Overnight Chocolate Chia Seed Pudding by Minimalist Baker
Waking up to breakfast already made is a win in my books, not to mention breakfast that tastes like dessert! Overnight recipes are great for people that need breakfast on the go, as you can grab and run in the morning. Make sure to top it with some fruit (bananas or berries would be good), to ensure you are getting a serving of fruits.
I love efficiency in the morning…and this recipe takes care of your caffeine + breakfast needs at once!. The matcha is an anti-inflammatory food in its own right, and this tastes like your fave matcha latte.
Don’t think you can make your own jam? You might be surprised at how easy it is.

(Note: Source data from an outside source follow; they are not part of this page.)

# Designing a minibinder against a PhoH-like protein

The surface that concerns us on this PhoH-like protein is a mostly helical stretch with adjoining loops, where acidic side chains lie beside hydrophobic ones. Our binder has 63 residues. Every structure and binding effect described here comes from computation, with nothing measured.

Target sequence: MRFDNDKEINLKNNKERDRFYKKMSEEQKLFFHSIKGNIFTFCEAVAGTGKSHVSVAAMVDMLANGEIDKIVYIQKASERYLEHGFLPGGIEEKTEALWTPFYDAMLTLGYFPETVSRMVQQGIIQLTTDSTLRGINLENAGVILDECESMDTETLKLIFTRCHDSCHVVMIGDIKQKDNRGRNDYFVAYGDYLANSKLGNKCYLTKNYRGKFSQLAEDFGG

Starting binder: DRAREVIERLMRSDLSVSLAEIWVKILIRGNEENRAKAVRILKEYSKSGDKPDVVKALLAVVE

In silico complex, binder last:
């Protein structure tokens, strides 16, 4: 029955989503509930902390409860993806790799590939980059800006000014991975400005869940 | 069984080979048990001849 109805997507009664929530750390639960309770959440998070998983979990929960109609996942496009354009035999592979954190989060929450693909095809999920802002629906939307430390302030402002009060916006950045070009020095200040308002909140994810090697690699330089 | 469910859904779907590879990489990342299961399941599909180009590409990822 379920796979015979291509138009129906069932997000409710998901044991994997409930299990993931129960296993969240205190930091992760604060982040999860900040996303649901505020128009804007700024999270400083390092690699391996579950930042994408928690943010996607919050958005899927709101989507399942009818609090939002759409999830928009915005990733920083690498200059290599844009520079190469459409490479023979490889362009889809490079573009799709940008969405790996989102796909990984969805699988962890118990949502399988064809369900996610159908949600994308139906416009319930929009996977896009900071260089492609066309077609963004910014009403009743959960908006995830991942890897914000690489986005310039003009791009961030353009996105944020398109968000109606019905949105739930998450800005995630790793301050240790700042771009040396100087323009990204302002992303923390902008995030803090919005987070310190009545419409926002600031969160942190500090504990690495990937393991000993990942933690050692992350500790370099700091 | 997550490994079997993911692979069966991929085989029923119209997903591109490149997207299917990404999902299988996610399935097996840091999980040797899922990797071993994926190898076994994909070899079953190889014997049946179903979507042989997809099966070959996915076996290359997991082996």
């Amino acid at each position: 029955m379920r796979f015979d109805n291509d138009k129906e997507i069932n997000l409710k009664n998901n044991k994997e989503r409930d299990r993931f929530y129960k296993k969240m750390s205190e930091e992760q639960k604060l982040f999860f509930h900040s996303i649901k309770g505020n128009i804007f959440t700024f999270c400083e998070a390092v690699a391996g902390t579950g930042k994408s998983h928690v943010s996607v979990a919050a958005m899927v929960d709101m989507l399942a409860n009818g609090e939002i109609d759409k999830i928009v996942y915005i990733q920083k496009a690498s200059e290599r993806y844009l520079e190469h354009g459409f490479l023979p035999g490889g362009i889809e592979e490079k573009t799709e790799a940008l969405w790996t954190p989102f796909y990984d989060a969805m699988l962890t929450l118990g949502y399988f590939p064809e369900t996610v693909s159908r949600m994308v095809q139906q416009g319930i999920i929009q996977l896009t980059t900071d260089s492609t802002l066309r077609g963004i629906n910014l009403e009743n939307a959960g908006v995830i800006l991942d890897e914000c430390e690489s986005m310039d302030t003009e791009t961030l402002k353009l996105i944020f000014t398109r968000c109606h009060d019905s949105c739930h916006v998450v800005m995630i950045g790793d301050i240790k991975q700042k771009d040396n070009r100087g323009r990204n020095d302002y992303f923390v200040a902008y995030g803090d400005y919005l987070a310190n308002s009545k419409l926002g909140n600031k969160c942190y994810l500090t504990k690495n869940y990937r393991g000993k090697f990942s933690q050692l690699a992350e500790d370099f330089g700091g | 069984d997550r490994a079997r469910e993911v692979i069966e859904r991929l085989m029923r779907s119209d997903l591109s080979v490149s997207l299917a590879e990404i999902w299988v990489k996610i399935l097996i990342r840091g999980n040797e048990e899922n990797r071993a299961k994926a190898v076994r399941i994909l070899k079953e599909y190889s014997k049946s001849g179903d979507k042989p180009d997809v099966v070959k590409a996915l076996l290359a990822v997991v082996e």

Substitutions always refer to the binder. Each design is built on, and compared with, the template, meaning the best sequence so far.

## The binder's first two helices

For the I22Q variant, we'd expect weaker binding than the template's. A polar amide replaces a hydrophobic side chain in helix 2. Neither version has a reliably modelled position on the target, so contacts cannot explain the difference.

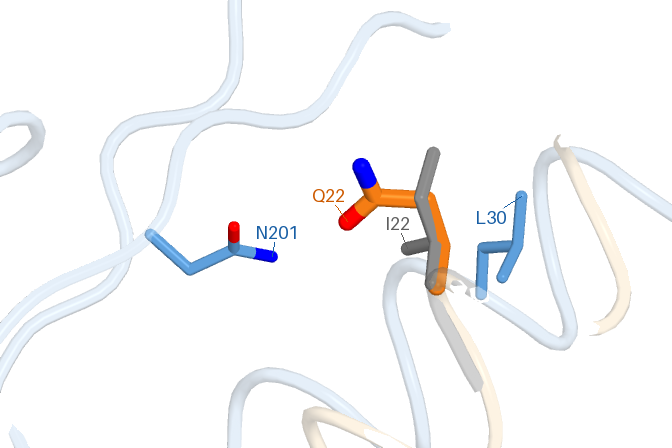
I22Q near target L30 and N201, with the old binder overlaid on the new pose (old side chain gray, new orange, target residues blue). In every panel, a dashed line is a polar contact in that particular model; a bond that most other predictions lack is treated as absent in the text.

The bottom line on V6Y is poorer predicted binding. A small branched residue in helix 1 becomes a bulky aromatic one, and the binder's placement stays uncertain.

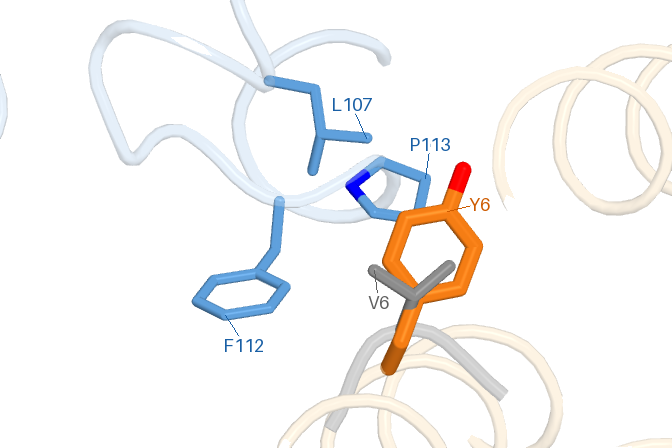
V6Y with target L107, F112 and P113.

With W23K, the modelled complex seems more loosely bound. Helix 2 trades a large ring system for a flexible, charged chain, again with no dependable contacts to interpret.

This recipe helps you make the most of whatever seasonal produce you have on hand and turns jam into an omega 3-rich treat.
This chia fresca recipe is inspired by the traditional Mexican drink and is one of my favourite flavour combinations. The perfect warm weather cooler!

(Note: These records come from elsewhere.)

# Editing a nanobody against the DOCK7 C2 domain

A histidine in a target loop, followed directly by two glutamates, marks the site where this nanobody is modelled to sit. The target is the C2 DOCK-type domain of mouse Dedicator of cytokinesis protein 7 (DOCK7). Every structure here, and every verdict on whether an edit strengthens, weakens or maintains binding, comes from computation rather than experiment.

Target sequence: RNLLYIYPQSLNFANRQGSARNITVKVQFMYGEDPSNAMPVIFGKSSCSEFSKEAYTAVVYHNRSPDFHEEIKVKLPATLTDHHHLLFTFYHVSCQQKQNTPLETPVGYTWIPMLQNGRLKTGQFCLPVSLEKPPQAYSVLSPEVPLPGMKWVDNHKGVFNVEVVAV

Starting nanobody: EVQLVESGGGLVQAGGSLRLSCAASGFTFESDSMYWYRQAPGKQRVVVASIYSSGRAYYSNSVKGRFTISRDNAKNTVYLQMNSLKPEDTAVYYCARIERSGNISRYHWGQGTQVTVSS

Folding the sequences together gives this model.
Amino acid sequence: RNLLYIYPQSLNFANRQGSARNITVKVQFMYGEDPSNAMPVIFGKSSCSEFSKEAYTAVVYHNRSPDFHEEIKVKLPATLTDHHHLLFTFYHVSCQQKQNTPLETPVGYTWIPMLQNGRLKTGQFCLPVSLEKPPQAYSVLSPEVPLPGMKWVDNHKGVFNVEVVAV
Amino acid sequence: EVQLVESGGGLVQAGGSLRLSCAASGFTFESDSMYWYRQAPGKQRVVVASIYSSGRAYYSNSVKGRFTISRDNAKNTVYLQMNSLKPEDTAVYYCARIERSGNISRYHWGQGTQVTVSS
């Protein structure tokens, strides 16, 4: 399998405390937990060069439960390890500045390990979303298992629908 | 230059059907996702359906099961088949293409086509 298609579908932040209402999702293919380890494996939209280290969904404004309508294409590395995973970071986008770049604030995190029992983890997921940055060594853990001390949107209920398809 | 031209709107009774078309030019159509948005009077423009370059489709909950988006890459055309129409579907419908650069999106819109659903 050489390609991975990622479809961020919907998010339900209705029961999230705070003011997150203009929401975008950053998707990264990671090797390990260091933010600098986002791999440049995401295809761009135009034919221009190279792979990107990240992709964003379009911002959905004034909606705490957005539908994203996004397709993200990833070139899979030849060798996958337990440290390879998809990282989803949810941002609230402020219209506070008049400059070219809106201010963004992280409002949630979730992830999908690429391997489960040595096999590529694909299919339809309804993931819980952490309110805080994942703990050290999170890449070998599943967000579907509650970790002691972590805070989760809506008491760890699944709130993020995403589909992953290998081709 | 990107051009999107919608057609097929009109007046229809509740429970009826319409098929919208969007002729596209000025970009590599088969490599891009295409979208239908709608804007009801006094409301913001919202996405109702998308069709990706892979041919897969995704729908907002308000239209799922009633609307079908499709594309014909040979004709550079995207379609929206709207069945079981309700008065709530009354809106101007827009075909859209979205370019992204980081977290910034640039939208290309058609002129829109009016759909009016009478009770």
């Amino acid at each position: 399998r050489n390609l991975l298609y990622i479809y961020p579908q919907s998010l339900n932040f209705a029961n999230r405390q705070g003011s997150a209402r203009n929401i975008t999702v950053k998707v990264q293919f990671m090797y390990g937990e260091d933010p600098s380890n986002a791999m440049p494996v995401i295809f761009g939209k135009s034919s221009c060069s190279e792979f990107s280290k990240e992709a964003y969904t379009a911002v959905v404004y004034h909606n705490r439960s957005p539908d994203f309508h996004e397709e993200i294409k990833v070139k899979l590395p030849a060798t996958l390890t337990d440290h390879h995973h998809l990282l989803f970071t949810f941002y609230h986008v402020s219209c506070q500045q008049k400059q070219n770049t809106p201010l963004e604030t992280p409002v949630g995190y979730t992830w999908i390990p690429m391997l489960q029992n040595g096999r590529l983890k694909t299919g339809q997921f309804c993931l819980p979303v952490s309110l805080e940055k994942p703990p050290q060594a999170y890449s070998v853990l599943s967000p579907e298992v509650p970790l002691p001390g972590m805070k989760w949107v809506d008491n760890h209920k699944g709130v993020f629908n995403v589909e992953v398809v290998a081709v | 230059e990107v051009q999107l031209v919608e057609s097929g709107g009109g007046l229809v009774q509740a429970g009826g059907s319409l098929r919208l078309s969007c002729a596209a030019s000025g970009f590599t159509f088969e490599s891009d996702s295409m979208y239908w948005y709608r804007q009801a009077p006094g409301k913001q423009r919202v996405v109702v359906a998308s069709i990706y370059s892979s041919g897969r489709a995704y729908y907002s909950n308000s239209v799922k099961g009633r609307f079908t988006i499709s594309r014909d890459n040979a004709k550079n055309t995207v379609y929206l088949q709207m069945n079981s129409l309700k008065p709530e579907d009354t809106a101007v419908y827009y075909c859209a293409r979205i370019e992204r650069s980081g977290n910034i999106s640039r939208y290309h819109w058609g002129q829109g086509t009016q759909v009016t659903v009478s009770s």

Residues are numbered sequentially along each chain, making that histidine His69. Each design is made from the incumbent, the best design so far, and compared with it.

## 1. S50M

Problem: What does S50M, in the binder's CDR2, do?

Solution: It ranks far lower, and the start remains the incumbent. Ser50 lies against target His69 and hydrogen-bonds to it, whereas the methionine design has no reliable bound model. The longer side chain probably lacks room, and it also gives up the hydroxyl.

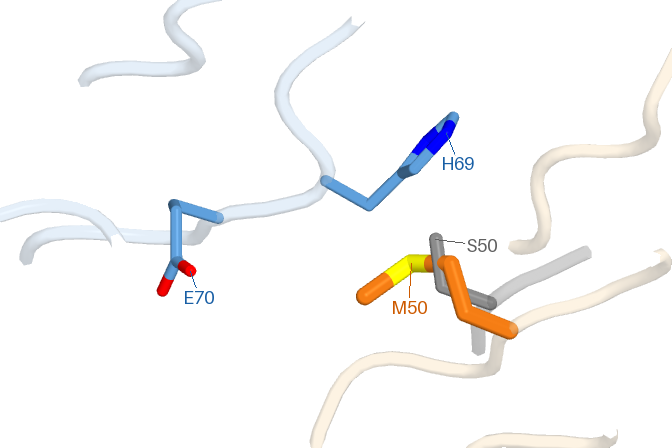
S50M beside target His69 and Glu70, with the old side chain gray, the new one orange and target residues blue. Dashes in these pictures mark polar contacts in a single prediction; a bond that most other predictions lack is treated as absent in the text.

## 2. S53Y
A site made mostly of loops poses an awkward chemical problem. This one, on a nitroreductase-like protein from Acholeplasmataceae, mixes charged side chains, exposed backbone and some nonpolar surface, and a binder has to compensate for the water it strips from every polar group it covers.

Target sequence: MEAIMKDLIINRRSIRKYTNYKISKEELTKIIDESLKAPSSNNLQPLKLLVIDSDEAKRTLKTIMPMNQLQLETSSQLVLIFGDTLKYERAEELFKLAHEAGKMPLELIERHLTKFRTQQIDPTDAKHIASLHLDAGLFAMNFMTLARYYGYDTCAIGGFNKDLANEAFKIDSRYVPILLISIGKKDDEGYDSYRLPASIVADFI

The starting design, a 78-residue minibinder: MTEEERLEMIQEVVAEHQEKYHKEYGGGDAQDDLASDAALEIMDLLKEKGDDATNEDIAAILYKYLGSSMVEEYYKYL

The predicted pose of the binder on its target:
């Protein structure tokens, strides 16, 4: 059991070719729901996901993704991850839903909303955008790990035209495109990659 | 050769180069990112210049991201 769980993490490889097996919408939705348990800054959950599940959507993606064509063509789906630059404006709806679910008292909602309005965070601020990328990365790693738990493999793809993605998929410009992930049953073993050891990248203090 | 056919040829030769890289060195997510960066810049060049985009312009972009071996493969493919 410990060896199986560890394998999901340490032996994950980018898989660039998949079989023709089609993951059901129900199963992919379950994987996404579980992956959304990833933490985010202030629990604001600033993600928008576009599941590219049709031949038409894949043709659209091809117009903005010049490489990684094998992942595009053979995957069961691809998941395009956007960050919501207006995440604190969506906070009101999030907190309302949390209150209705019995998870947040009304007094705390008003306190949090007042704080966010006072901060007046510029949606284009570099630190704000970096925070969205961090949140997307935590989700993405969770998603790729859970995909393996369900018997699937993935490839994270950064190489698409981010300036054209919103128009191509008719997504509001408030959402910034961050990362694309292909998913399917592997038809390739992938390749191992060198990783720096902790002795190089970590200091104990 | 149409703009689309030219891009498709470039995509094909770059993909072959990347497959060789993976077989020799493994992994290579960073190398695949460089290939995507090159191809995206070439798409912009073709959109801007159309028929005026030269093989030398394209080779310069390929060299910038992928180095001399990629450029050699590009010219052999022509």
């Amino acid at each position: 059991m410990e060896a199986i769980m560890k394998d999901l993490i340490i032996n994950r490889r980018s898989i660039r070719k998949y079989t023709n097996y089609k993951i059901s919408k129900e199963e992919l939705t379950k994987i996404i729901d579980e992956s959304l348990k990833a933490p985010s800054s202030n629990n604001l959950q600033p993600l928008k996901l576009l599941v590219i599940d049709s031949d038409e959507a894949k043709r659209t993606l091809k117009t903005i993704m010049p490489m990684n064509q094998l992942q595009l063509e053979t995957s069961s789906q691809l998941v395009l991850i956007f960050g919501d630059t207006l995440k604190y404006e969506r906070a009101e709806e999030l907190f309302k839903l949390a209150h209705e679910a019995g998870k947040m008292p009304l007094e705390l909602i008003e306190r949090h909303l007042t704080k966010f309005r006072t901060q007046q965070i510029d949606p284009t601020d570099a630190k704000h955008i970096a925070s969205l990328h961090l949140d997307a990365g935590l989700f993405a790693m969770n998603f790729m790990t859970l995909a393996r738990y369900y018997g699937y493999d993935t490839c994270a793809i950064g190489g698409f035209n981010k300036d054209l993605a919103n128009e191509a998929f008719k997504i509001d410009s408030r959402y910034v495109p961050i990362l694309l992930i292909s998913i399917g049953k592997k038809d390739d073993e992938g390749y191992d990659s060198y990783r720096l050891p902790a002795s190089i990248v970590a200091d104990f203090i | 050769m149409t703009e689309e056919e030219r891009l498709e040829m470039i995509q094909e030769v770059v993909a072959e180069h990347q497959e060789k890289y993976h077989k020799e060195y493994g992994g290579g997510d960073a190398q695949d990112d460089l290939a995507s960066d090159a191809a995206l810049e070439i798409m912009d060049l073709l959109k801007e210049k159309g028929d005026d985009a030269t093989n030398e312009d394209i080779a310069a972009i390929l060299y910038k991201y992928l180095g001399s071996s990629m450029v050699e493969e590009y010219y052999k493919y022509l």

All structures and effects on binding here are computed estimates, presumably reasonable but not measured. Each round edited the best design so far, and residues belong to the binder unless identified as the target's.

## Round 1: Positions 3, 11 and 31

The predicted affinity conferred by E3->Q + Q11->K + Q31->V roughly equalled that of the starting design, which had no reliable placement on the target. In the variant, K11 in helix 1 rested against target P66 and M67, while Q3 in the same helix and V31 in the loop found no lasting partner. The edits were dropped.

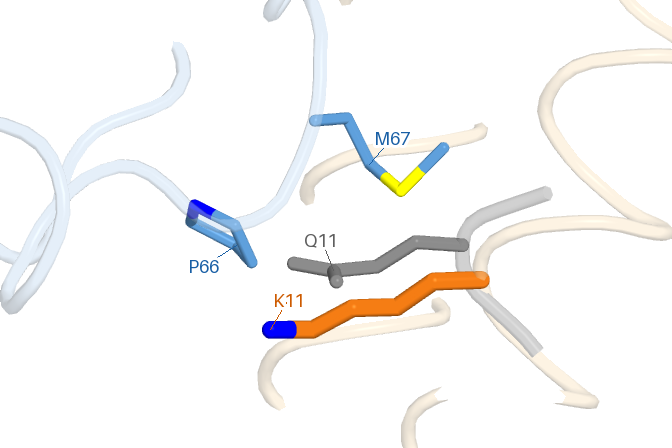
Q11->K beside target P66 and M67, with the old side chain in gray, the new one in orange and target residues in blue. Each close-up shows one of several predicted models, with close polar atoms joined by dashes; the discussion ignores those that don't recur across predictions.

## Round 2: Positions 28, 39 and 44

If you haven’t tried this nut and seed-rich bread yet, you’re in for a treat! It’s SO nutrient-dense and filling, packs in a whopping 1/2 cup of flax and is perfect with a bit of chia jam.
These wrappers are a great alternative to use for traditional flour wrappers for your burritos, quesadillas and lunch wraps. The recipe lists optional spices but adding these will add another dimension to your wrap.
These fritters have a nice crunchy outside and soft, melting texture on the inside. They are versatile and a great addition to any meal. Try having them as a side with your next soup or using it as part of your next sandwich filling. You may be surprised that this recipe contains the omega-3 rich food flax seed!
Ground flax makes an excellent egg replacer, making it easy to work flax into your favourite muffin recipes. These muffins have plenty of veggies and a little omega 3 boost from the walnuts too.